I totally agree that restricting ourselves to simple 3D shapes would
severely limit our capabilities, but for simple 3D shapes it's easier in
FreeCAD to stay in the 3D Part environment and simply create the
parametric part I need.  The notion of drawing 2D parts and then lofting
or rotating them as THE way to work seems to have its origins in the
days when AutoCAD was trying to embrace 3D CAD but was barking up the
wrong tree because they were adding that capability to their legacy 2D CAD.

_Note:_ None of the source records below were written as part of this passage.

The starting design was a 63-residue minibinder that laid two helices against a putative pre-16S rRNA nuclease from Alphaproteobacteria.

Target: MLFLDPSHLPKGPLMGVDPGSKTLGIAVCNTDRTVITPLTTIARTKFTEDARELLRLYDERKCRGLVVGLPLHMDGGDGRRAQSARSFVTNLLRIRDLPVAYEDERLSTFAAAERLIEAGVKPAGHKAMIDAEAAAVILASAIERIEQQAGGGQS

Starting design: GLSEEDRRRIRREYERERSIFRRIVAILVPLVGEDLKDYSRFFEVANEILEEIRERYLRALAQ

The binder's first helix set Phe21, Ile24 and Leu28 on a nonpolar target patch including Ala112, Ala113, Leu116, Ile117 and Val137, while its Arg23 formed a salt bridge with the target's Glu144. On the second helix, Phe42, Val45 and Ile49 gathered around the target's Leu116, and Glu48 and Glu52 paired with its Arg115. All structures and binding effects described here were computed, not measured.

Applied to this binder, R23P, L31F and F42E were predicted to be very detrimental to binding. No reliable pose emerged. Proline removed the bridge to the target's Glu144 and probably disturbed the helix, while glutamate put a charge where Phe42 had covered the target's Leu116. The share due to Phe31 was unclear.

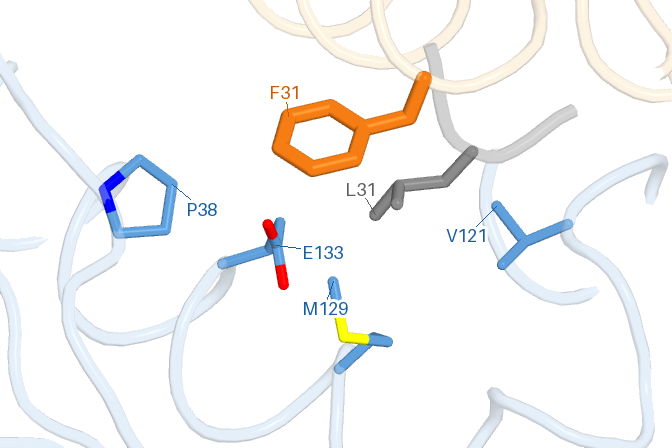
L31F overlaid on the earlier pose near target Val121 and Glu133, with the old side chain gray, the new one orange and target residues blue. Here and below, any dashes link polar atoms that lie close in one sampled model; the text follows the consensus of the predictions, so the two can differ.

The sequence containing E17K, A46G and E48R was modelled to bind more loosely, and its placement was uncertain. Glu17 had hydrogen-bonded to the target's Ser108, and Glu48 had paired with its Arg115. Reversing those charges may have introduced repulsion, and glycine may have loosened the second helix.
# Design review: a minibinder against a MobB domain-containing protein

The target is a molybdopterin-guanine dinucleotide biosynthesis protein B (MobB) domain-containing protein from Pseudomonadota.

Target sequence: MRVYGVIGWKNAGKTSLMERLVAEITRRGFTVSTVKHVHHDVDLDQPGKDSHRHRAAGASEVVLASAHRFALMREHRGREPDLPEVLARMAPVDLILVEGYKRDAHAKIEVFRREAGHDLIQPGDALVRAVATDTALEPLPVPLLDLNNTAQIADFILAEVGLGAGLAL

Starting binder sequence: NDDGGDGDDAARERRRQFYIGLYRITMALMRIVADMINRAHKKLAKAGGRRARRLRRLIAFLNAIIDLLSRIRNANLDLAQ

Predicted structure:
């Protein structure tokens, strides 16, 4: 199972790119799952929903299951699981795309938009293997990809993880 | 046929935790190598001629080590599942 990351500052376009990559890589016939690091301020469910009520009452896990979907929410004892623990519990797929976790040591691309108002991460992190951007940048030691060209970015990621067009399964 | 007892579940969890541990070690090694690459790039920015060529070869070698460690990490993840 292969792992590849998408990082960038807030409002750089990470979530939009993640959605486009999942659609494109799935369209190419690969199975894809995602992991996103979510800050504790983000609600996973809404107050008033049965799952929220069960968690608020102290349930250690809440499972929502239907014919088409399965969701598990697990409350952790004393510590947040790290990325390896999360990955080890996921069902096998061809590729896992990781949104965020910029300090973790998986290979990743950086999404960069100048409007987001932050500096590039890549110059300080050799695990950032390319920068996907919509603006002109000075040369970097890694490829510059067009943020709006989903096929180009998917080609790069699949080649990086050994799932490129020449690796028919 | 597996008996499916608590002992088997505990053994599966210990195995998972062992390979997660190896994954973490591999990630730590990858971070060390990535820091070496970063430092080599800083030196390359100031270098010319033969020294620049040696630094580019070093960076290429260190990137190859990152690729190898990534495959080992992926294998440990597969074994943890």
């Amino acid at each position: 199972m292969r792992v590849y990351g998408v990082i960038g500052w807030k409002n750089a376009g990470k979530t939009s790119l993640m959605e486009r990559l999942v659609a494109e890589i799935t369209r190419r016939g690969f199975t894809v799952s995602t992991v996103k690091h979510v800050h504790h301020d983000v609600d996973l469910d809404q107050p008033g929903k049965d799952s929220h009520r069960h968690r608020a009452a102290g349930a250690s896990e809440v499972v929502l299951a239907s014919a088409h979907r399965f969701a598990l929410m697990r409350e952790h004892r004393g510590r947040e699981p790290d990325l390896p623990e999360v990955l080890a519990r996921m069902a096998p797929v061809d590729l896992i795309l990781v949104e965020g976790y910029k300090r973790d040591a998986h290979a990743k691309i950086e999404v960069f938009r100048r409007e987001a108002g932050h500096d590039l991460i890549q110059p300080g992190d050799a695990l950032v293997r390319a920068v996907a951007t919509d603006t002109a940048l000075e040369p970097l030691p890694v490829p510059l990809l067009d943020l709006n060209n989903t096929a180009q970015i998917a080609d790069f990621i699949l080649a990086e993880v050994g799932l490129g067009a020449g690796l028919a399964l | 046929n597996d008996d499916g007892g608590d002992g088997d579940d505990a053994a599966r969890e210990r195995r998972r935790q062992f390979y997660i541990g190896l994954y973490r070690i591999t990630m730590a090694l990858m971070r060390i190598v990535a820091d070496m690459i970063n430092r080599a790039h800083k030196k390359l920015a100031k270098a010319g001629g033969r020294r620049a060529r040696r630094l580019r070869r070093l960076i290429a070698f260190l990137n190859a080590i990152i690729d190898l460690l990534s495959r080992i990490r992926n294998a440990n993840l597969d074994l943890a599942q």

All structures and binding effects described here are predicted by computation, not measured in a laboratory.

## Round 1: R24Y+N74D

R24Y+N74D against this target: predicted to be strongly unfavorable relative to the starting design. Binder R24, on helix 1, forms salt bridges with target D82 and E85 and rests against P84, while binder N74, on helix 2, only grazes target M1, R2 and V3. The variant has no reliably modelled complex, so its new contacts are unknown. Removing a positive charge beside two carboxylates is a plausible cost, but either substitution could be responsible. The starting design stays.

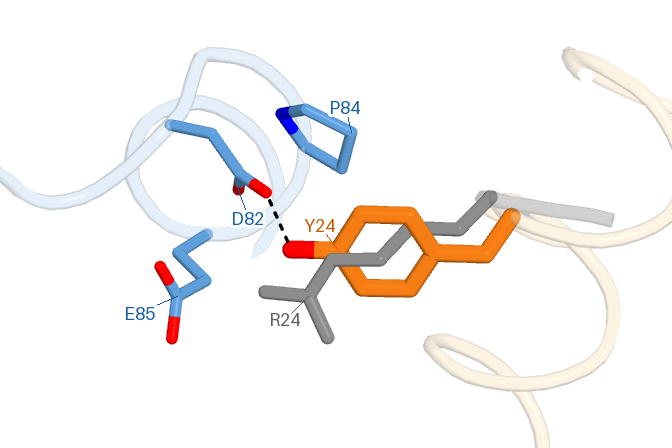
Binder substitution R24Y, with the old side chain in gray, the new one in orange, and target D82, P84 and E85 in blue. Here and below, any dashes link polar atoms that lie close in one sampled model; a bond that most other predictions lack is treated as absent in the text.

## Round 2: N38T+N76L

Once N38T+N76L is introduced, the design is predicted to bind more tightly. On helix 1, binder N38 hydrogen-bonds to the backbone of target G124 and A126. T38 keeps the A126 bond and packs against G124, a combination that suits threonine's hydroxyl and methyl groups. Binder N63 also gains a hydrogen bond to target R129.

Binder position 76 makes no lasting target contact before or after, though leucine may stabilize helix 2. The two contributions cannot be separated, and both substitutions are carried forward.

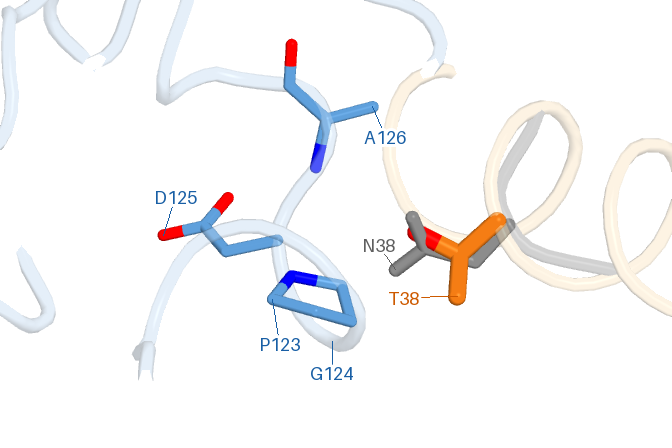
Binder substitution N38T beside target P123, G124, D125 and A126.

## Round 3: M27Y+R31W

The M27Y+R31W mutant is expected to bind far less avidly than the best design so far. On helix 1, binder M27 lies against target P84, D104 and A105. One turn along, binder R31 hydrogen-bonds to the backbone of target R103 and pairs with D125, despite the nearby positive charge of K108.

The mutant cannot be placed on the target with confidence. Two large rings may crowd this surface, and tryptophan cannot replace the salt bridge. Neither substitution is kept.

I assume Fusion360 and Solidworks make it much easier to work in 2D and
3D.  It's not terribly difficult in FreeCAD, but I find it cumbersome to
switch gears.  If I want a rectangular plate with some holes or a disk
or tube, it's much easier to use the 3D primitives.  It's certainly much
easier to talk a newbie through the 3D process than try to convince them
to draw 2D parts and then switch to 3D to extrude them, which is similar
to telling then to use a 2D CAD program to draw their part and then
export that to a DXF and import that into a separate program to loft the
part and create the G code.

And it IS surprising how complex parts can be when constructed using 3D
primitives.  Most of us aren't doing a lot of 3D surface machining for
injection molds or art objects.  Most of us are cranking out simple
parts that are readily machinable using 2.5D methods.  Gene's part is on
the simple side but is a good example.  Designing parts from 3D
primitives is quite amenable to the types of parts that hobbyists are
usually machining.  I don't have a five axis machining center in my
basement shop, so I had no need for complex 3D CAD until I had a 3D
printer that was much less restricted in the part geometry it could
create.  In fact, for the simple parts I machine on the mill, router and
lathes, I prefer to write my own G code from scratch rather than using
CAD and CAM.





On 9/20/20 6:38 AM, andy pugh wrote:
> On Sun, 20 Sep 2020 at 06:52, Bruce Layne <linux...@thinkingdevices.com> 
> wrote:
>
>>  It's amazing how much can be
>> accomplished by using geometric primitives (cube, cone, sphere,
>> cylinder, torus) and using Boolean operations to add or subtract these
>> components, then using chamfer or fillet on the edges.
> I would suggest that this probably isn't the best way to work.
>
> It is typically rather more flexible to start with a sketch then
> extrude it (for milling) or revolve it (for turning).
>
> The vast majority of lathe parts can be designed from a single
> dimensioned sketch revolved about an axis.